Task details
Which lines in the records below contain the word "bearing"? Report each of them.

Data entries

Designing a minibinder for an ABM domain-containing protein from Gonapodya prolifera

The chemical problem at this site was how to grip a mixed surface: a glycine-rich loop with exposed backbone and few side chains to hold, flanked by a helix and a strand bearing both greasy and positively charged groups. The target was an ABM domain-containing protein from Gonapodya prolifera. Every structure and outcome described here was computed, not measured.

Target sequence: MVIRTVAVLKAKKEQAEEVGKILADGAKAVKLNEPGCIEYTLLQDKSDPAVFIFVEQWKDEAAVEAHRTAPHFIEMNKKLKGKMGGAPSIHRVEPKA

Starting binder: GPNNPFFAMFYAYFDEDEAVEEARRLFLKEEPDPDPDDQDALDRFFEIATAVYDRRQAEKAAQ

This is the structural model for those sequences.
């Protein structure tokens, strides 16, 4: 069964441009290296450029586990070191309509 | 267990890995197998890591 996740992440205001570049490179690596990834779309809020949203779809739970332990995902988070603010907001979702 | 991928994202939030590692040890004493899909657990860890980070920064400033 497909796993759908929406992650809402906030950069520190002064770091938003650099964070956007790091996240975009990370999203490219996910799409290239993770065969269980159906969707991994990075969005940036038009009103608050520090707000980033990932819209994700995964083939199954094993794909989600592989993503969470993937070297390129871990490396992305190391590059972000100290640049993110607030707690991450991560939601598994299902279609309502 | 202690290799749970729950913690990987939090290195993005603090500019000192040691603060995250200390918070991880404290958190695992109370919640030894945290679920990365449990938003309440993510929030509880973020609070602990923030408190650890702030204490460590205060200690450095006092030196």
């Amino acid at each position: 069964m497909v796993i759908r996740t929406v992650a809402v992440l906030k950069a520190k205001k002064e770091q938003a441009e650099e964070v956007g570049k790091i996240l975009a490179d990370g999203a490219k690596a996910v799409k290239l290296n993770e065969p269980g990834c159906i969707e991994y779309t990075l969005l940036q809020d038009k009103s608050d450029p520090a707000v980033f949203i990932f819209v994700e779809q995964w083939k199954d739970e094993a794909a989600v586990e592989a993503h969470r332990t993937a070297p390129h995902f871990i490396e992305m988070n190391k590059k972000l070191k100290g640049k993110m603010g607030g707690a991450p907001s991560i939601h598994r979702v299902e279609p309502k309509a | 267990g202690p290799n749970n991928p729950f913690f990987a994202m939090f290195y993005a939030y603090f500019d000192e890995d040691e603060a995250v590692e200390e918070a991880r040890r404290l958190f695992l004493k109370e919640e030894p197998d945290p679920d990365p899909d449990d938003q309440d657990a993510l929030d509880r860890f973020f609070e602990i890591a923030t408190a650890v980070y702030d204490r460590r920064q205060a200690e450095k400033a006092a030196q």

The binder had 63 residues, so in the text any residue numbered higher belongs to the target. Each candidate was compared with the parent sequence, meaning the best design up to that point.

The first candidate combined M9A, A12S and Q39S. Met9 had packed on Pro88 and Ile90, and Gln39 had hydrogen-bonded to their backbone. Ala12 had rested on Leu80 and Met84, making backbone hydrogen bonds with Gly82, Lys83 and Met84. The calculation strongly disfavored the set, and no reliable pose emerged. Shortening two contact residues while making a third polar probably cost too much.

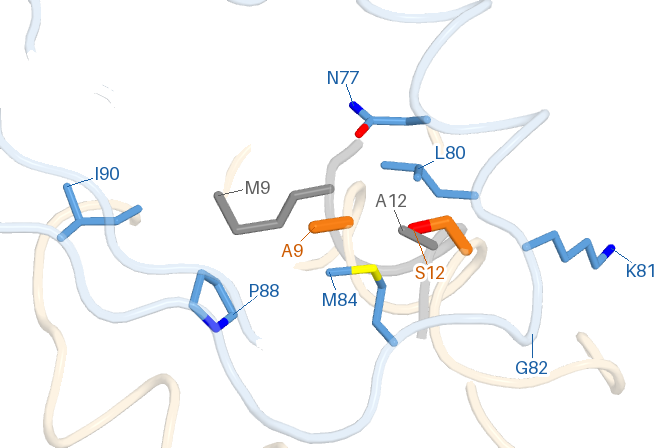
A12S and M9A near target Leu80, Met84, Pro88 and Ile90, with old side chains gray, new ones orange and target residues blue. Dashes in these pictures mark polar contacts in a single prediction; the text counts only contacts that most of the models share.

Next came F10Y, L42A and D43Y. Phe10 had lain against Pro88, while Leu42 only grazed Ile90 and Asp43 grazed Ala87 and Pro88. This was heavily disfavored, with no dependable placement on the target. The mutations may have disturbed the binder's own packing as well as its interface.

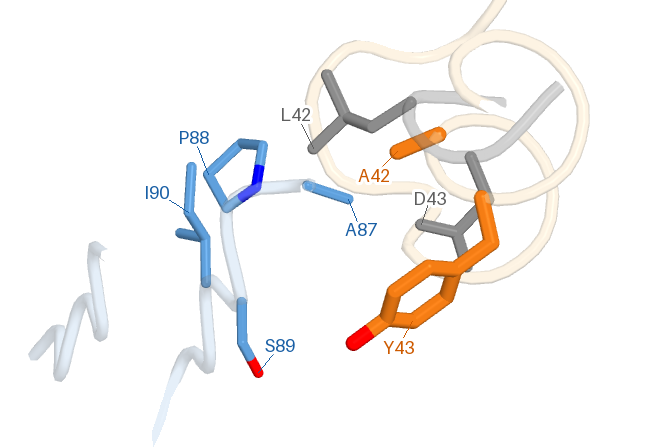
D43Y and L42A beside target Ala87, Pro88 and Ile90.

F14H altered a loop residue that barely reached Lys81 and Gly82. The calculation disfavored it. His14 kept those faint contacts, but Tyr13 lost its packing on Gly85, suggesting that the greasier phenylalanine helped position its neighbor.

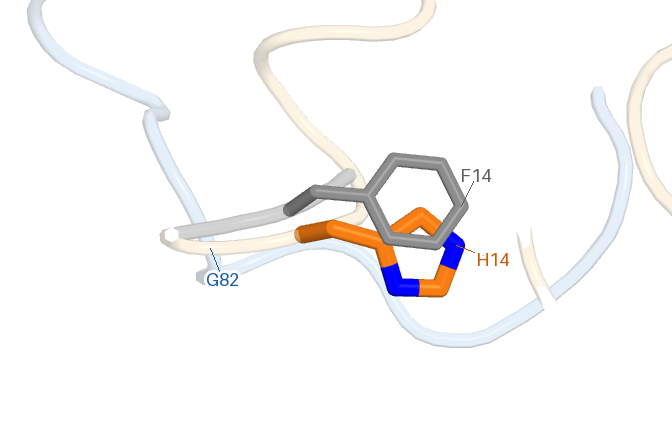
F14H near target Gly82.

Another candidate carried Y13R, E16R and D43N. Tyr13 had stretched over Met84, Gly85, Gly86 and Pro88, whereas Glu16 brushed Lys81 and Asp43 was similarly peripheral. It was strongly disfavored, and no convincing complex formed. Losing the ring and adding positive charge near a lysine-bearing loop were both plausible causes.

Task answer
The chemical problem at this site was how to grip a mixed surface: a glycine-rich loop with exposed backbone and few side chains to hold, flanked by a helix and a strand bearing both greasy and positively charged groups. The target was an ABM domain-containing protein from Gonapodya prolifera. Every structure and outcome described here was computed, not measured.
Another candidate carried Y13R, E16R and D43N. Tyr13 had stretched over Met84, Gly85, Gly86 and Pro88, whereas Glu16 brushed Lys81 and Asp43 was similarly peripheral. It was strongly disfavored, and no convincing complex formed. Losing the ring and adding positive charge near a lysine-bearing loop were both plausible causes.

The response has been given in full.